**What the exercise asks:**
Locate, in the data below, the line that contains "Light-chain Y93D beside target R14." and the line that contains "The two are"; reproduce exactly those two lines and every line between them, nothing more.

++++++

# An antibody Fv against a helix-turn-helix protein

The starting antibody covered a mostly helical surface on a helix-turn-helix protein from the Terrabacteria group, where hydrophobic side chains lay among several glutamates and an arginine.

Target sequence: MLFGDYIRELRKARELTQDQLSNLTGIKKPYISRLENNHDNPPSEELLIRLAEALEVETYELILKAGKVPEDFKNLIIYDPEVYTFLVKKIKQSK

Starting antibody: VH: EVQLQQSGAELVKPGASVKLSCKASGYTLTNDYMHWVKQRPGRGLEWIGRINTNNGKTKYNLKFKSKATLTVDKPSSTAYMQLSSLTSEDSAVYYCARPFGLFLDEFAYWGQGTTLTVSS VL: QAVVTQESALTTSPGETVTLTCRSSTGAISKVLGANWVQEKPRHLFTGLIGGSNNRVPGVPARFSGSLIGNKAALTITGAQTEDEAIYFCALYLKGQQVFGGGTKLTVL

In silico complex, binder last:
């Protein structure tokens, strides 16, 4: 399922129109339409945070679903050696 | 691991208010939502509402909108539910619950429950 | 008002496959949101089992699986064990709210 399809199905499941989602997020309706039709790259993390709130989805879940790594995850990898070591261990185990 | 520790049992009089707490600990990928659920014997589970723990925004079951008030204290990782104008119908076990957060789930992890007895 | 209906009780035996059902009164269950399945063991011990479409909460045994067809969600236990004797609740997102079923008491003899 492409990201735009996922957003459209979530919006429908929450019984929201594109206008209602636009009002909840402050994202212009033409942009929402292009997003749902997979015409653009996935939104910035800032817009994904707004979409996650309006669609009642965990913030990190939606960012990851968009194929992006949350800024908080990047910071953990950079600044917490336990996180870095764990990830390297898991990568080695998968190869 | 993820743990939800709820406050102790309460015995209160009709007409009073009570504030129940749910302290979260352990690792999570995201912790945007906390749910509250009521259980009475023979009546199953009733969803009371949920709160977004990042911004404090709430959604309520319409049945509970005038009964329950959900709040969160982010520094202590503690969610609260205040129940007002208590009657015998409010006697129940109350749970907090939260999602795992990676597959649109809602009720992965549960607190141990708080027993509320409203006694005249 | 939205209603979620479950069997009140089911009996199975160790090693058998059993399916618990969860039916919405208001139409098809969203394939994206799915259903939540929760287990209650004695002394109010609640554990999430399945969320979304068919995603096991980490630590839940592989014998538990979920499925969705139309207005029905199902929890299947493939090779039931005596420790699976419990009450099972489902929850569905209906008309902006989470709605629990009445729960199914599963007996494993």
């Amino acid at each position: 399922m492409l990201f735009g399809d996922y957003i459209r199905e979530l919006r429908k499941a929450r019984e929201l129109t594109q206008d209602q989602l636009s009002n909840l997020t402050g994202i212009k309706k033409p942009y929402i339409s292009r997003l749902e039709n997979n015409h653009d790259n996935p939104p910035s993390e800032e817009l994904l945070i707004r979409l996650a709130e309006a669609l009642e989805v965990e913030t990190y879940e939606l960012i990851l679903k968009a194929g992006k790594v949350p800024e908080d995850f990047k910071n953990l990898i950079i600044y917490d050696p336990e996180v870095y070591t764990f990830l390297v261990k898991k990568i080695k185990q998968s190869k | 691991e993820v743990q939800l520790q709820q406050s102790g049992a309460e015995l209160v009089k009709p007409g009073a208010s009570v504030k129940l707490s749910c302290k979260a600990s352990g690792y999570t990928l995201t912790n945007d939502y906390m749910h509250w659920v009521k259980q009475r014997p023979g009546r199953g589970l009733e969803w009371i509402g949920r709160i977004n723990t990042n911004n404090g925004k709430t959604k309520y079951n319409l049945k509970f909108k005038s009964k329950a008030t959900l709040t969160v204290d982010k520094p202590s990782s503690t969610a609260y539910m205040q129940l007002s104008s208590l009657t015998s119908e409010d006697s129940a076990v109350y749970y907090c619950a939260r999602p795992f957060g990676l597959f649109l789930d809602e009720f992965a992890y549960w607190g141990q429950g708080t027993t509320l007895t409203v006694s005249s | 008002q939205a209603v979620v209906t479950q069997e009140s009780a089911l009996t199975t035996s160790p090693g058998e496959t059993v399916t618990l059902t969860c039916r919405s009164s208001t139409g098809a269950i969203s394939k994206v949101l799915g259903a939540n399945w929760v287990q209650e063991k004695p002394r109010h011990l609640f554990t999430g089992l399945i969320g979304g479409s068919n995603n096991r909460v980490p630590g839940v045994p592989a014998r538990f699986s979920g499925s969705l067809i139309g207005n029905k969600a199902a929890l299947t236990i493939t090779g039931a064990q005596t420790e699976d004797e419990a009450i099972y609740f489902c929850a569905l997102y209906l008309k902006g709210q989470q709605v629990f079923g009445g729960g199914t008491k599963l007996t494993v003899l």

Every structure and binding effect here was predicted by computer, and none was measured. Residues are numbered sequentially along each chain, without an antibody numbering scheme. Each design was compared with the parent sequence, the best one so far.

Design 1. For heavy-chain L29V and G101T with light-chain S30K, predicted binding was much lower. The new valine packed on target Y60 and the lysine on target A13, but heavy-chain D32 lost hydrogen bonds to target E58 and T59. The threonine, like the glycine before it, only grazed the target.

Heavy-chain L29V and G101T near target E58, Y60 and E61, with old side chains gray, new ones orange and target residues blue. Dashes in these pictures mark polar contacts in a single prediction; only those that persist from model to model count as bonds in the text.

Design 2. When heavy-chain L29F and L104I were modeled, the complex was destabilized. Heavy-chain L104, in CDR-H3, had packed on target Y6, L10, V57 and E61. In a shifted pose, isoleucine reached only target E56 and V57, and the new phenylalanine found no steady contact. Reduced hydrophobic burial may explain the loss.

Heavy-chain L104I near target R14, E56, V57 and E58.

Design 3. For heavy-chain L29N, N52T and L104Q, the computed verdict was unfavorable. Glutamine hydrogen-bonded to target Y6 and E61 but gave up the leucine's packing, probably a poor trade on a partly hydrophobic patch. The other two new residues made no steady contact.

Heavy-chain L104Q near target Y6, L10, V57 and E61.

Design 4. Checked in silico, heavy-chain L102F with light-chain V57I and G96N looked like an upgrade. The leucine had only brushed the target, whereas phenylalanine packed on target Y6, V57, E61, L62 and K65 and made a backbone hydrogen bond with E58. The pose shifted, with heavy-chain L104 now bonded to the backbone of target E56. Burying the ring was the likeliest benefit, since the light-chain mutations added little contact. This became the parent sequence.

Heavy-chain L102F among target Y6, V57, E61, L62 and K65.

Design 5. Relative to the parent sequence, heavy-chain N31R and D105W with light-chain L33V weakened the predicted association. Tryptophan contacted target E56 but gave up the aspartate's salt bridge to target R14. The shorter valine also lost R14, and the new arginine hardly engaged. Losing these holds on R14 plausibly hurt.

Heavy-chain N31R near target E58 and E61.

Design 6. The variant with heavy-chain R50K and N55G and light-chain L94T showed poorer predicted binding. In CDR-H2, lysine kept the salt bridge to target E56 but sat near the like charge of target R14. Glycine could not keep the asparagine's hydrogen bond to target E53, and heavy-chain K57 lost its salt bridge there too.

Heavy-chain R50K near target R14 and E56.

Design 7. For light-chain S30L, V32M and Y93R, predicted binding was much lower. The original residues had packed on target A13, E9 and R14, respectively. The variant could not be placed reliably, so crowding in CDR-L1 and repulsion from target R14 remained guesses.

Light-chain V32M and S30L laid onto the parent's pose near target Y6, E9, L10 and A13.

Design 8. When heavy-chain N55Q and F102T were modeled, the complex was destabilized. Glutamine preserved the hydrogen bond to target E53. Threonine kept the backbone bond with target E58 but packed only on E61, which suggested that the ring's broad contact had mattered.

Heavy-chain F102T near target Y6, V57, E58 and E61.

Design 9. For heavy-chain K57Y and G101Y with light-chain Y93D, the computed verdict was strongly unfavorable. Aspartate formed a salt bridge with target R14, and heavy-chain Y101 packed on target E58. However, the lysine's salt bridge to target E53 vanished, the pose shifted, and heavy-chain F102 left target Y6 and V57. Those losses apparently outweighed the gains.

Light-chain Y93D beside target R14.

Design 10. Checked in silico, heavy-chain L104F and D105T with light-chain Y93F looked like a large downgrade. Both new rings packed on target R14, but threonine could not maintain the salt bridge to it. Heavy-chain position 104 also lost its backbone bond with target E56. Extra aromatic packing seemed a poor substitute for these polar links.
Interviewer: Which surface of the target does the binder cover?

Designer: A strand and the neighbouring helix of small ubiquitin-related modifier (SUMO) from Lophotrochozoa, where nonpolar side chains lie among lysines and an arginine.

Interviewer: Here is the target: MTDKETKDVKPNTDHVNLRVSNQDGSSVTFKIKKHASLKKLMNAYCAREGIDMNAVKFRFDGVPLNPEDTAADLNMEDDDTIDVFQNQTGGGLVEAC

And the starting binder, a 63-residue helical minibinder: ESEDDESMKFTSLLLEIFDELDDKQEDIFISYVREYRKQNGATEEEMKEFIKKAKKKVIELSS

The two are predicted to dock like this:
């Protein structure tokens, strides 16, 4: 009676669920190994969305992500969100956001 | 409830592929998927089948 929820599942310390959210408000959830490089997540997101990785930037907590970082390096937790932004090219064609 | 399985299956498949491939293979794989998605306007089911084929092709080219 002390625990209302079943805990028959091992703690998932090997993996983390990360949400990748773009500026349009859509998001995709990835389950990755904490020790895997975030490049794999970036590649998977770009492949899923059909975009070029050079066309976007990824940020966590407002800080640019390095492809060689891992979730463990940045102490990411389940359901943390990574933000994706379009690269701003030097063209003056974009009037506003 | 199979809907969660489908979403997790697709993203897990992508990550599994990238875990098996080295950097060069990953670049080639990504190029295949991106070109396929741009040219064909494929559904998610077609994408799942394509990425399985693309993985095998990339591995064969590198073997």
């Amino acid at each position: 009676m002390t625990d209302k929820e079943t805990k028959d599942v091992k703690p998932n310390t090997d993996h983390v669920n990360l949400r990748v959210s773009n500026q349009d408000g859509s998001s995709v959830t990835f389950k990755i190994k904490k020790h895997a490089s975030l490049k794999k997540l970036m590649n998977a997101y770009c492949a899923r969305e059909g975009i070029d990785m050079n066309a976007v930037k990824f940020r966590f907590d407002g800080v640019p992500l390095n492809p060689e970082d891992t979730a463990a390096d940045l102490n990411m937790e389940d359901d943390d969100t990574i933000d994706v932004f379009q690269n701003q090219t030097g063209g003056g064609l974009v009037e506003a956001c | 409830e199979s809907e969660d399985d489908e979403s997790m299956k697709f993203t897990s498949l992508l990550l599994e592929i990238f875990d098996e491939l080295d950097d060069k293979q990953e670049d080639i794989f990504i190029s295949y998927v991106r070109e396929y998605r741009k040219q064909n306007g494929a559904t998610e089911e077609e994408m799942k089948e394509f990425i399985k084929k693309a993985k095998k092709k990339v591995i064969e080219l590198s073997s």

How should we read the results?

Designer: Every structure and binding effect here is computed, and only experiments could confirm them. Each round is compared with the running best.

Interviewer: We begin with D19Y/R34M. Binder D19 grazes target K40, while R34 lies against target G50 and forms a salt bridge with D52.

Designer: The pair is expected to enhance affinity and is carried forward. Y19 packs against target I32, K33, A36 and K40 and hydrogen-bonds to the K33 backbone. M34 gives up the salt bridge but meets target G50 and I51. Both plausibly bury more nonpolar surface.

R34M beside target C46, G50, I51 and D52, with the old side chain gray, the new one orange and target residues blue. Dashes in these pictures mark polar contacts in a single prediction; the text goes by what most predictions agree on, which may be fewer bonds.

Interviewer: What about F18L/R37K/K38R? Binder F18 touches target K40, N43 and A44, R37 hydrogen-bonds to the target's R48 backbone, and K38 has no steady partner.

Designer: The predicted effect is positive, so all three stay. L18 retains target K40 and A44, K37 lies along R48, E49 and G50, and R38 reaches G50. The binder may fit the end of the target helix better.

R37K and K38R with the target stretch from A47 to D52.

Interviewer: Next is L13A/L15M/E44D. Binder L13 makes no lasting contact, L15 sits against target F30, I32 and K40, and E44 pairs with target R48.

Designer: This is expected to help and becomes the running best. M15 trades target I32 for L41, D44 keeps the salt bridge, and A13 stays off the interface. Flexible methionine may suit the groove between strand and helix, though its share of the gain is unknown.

++++++

**The completed task:**
Light-chain Y93D beside target R14.

Design 10. Checked in silico, heavy-chain L104F and D105T with light-chain Y93F looked like a large downgrade. Both new rings packed on target R14, but threonine could not maintain the salt bridge to it. Heavy-chain position 104 also lost its backbone bond with target E56. Extra aromatic packing seemed a poor substitute for these polar links.
Interviewer: Which surface of the target does the binder cover?

Designer: A strand and the neighbouring helix of small ubiquitin-related modifier (SUMO) from Lophotrochozoa, where nonpolar side chains lie among lysines and an arginine.

Interviewer: Here is the target: MTDKETKDVKPNTDHVNLRVSNQDGSSVTFKIKKHASLKKLMNAYCAREGIDMNAVKFRFDGVPLNPEDTAADLNMEDDDTIDVFQNQTGGGLVEAC

And the starting binder, a 63-residue helical minibinder: ESEDDESMKFTSLLLEIFDELDDKQEDIFISYVREYRKQNGATEEEMKEFIKKAKKKVIELSS

The two are predicted to dock like this:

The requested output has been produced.